The Women's Auxiliary Service (WAS) (Pomocnicza Służba Kobiet (PSK), Pestki) was a unit of Polish Armed Forces during World War II established in 1941 by initiative of Lt. Gen. Władysław Anders, while creating Polish Armed Forces in the East.

Pestki worked as nurses, cooks, teachers in schools for war orphans, secretaries in staffs, pilots, drivers, etc. In active service there were around 4,000 volunteers in any time of World War II, but 1 July 1945, in time of highest abundance, there were 7,000 women in WAS.

In 1944 WAS was transferred to II Corps in Italy.
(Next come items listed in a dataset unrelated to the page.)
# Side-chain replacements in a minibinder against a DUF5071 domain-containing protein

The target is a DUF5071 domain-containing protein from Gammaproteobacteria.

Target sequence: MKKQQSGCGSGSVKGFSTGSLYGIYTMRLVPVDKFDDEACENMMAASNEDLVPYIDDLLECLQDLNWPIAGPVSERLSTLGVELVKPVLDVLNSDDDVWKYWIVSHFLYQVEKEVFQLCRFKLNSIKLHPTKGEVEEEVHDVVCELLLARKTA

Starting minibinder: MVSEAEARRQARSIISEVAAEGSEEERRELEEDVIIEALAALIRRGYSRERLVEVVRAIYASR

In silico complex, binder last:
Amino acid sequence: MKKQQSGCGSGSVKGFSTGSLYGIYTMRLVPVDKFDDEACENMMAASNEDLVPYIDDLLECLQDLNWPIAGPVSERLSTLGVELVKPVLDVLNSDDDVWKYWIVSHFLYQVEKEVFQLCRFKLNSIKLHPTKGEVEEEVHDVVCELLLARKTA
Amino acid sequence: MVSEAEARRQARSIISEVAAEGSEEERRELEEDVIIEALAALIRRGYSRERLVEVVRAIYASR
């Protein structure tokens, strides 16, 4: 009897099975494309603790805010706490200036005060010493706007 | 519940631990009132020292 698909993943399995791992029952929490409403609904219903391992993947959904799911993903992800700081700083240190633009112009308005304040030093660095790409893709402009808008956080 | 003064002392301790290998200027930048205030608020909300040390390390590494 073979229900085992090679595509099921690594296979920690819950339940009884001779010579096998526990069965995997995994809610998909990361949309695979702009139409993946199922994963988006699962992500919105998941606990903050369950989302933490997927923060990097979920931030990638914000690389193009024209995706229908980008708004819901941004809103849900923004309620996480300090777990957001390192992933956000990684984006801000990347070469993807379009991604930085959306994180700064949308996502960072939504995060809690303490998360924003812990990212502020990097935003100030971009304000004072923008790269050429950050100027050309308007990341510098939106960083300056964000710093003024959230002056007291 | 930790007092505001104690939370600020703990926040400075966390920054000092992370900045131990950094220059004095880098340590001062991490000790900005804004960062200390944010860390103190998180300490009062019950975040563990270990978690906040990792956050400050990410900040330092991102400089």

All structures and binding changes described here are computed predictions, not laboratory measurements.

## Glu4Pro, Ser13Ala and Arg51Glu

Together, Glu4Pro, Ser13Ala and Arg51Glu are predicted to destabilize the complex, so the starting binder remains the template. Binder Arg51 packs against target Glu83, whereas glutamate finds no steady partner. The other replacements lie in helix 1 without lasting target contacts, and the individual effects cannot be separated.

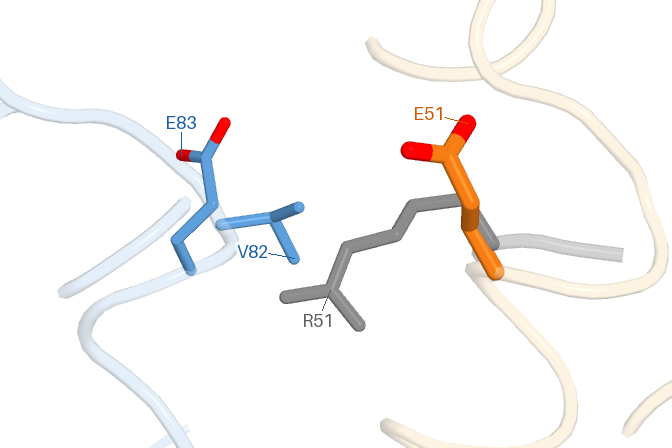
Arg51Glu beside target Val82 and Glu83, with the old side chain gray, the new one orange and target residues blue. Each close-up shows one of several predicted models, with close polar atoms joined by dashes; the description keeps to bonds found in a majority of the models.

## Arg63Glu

In July 1944 Minister of National Defence reorganized WAS separating three new units:
- Women's Army Auxiliary Service (WAAS) (Pomocnicza Wojskowa Służba Kobiet, PWSK)
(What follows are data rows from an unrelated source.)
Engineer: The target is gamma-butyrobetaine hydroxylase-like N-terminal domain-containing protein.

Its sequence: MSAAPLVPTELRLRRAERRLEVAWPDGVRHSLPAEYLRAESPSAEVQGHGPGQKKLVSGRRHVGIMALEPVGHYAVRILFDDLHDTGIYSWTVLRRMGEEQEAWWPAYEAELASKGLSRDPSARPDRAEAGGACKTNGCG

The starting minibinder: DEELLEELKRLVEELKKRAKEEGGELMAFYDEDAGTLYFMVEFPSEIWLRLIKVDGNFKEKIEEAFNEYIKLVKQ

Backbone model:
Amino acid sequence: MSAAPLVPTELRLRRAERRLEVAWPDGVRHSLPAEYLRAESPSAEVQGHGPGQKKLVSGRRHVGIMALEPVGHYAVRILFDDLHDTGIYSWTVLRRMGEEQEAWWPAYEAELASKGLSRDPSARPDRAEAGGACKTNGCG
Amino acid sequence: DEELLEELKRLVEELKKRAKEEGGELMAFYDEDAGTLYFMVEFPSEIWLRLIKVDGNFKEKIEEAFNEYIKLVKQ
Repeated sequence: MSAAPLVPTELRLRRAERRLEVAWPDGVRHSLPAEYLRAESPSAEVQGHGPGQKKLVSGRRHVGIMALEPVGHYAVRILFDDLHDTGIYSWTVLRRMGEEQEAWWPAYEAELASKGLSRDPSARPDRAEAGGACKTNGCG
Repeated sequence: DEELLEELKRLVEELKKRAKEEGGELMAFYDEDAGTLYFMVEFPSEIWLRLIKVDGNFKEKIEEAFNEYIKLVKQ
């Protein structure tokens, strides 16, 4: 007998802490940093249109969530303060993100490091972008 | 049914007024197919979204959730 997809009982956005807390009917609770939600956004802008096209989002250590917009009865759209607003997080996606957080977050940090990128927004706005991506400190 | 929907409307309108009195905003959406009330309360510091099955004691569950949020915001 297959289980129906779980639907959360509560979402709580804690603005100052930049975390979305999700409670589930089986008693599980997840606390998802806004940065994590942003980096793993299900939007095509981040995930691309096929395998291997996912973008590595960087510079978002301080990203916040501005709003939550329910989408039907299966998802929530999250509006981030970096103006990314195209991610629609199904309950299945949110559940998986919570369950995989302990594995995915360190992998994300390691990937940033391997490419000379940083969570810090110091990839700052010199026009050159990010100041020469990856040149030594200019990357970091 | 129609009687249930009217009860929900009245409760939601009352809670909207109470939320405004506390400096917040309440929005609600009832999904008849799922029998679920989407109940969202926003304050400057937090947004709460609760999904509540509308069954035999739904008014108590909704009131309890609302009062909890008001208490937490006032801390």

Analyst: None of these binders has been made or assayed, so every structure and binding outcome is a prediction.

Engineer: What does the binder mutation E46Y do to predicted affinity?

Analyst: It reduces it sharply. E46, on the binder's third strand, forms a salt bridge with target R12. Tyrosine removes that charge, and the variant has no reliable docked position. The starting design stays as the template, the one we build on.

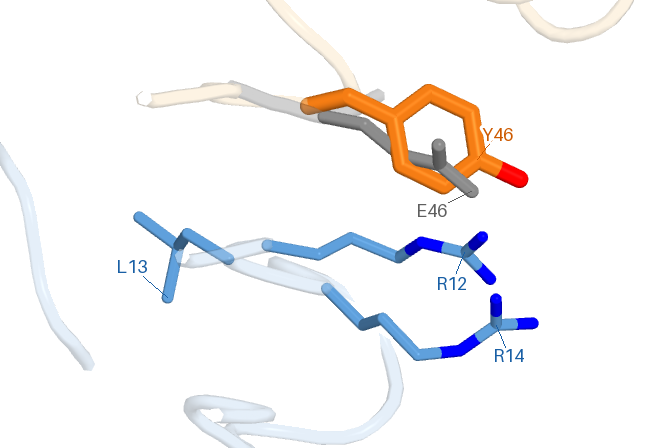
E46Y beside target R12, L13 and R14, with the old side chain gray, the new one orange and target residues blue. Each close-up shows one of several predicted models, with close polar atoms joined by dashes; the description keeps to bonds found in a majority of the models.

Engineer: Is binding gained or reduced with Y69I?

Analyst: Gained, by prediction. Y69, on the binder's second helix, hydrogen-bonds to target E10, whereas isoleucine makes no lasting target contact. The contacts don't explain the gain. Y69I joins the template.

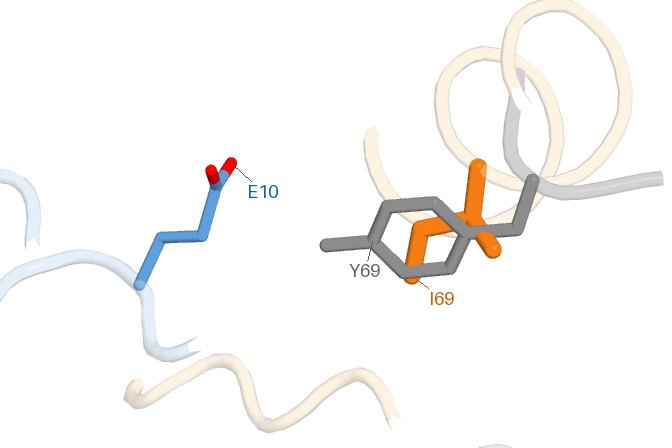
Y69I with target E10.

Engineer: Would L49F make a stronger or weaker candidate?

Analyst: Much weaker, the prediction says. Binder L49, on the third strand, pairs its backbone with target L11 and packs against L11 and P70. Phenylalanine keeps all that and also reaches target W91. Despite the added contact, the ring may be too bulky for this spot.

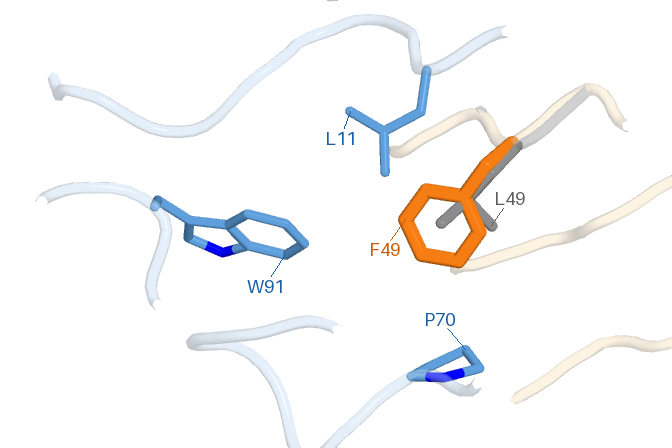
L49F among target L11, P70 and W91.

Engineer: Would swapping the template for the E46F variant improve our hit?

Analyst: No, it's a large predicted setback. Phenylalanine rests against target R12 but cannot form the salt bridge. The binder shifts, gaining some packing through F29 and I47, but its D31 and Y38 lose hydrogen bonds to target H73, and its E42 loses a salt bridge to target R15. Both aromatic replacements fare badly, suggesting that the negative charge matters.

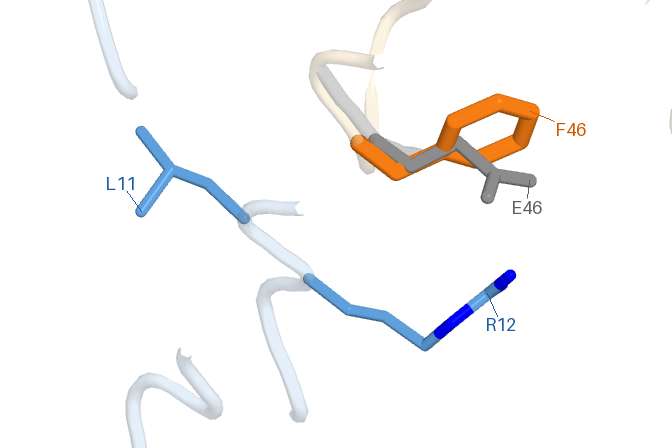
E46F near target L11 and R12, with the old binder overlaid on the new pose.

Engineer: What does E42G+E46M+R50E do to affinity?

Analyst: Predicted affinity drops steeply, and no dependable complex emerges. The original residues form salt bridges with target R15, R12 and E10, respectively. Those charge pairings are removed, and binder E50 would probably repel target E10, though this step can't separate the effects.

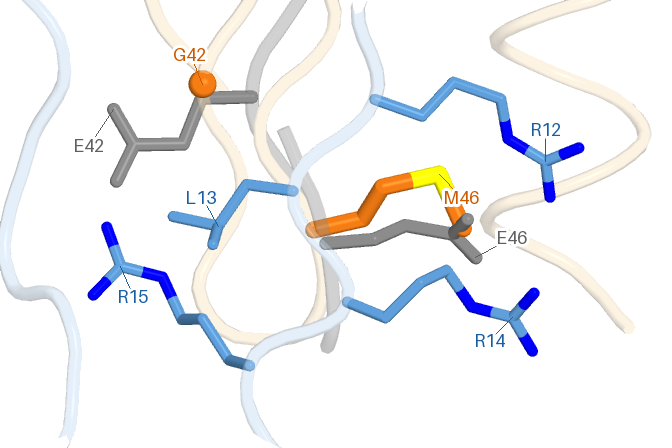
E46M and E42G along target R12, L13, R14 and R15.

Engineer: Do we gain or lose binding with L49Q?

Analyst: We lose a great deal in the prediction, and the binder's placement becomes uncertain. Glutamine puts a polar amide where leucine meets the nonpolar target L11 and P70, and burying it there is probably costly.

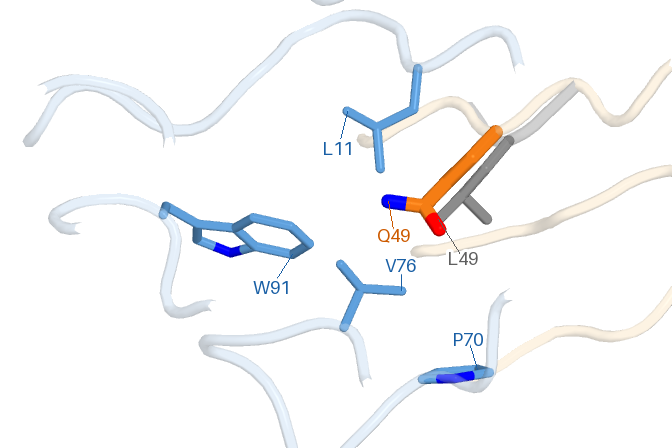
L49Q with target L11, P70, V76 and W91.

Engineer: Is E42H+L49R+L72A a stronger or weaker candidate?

- Women's Air Force Auxiliary Service (WAFAS) (Pomocnicza Lotnicza Służba Kobiet, PLSK)
- Women's Naval Auxiliary Service (WNAS) (Pomocnicza Morska Służba Kobiet, PMSK)

The same bylaw established Headquarters of WAAS, Commandants of WAAS, WAFAS, WNAS and Superintendents to corps and armies' commands. Commissioned officers were appointed by the President of the Republic of Poland. Military ranks were also harmonized with ranks of Polish Armed Forces in the West.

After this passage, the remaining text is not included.